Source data
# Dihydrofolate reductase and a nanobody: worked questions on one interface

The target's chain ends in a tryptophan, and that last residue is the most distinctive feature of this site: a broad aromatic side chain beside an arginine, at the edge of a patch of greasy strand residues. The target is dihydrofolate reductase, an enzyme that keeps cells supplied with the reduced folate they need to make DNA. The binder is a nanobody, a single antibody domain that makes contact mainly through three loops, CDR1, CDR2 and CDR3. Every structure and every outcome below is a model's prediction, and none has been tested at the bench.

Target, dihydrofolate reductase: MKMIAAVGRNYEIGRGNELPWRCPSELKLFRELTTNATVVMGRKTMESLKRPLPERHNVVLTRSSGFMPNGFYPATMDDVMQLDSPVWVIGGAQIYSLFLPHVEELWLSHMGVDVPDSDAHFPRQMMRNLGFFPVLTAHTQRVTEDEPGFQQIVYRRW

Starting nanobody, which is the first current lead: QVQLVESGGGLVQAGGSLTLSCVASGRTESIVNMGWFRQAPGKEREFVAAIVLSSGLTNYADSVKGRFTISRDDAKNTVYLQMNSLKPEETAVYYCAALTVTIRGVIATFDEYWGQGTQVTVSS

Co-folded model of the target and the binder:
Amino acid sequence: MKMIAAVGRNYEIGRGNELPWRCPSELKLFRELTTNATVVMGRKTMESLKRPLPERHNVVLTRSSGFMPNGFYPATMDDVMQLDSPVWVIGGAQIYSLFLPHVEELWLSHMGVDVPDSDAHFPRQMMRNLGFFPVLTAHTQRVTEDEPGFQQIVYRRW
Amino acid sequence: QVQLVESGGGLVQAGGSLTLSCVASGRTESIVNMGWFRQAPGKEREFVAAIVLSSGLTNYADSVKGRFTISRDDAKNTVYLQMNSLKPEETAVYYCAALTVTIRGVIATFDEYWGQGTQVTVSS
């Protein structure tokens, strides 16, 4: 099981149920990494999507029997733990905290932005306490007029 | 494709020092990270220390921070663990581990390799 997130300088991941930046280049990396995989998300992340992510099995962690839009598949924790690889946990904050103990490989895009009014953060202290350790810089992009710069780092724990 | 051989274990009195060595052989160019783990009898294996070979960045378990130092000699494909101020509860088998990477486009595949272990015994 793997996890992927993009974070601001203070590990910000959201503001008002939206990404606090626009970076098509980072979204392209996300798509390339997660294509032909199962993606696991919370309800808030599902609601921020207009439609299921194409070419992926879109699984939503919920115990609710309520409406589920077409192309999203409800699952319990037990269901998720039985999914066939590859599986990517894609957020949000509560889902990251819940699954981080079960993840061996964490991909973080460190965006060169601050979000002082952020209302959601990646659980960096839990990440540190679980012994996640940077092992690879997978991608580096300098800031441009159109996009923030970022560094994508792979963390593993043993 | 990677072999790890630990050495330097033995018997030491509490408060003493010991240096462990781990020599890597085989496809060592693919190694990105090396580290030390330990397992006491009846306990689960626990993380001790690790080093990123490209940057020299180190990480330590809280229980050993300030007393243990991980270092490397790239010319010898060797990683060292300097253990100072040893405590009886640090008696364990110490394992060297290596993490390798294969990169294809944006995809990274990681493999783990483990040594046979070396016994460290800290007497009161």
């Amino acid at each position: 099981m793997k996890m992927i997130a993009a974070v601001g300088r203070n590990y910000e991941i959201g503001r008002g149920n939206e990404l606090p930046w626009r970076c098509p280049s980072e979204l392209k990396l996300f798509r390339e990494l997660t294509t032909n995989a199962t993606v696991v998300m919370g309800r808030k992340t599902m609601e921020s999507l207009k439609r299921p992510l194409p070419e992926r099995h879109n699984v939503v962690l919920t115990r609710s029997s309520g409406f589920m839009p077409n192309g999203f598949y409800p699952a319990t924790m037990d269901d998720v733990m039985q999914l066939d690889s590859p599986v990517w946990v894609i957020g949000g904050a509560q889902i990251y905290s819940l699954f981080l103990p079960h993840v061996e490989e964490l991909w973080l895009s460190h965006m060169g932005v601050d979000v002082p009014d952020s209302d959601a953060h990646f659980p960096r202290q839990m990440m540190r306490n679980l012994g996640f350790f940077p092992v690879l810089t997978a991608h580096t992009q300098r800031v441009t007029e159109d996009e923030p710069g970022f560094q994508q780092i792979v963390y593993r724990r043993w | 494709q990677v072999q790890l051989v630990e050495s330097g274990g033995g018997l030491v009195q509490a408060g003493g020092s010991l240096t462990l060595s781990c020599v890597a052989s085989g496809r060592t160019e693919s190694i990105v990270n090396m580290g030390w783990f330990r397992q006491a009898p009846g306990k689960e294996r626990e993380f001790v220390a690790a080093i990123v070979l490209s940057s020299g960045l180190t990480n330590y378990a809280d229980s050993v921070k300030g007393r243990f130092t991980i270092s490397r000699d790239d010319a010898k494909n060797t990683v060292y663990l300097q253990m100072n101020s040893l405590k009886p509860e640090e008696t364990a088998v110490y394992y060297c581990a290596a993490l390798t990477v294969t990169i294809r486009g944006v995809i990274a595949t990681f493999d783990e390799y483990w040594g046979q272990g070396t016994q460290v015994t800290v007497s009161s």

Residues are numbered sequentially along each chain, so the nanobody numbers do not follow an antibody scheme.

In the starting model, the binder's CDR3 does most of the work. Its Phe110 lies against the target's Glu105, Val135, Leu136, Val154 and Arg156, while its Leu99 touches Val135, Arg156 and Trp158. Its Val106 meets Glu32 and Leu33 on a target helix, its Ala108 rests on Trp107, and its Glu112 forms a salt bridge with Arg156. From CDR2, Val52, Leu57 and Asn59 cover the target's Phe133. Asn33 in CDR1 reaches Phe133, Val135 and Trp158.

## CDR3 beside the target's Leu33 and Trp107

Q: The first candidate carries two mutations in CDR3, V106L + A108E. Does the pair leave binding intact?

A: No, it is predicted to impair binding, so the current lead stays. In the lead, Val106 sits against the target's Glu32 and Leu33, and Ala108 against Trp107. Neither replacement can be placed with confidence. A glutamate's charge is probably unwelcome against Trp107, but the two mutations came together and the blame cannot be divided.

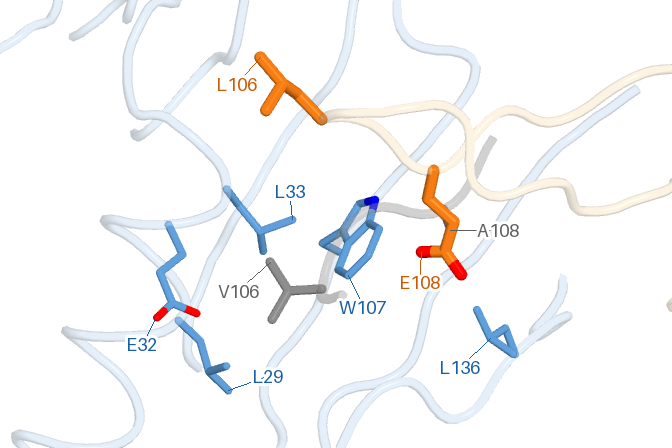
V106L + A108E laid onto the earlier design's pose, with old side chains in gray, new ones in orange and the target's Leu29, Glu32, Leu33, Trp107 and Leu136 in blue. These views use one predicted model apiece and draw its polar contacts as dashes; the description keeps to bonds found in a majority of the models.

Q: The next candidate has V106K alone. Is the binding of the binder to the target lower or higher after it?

### Exercise objective
Look over the records above and copy each line that includes the string "candidate".

### Task answer
Q: The first candidate carries two mutations in CDR3, V106L + A108E. Does the pair leave binding intact?
Q: The next candidate has V106K alone. Is the binding of the binder to the target lower or higher after it?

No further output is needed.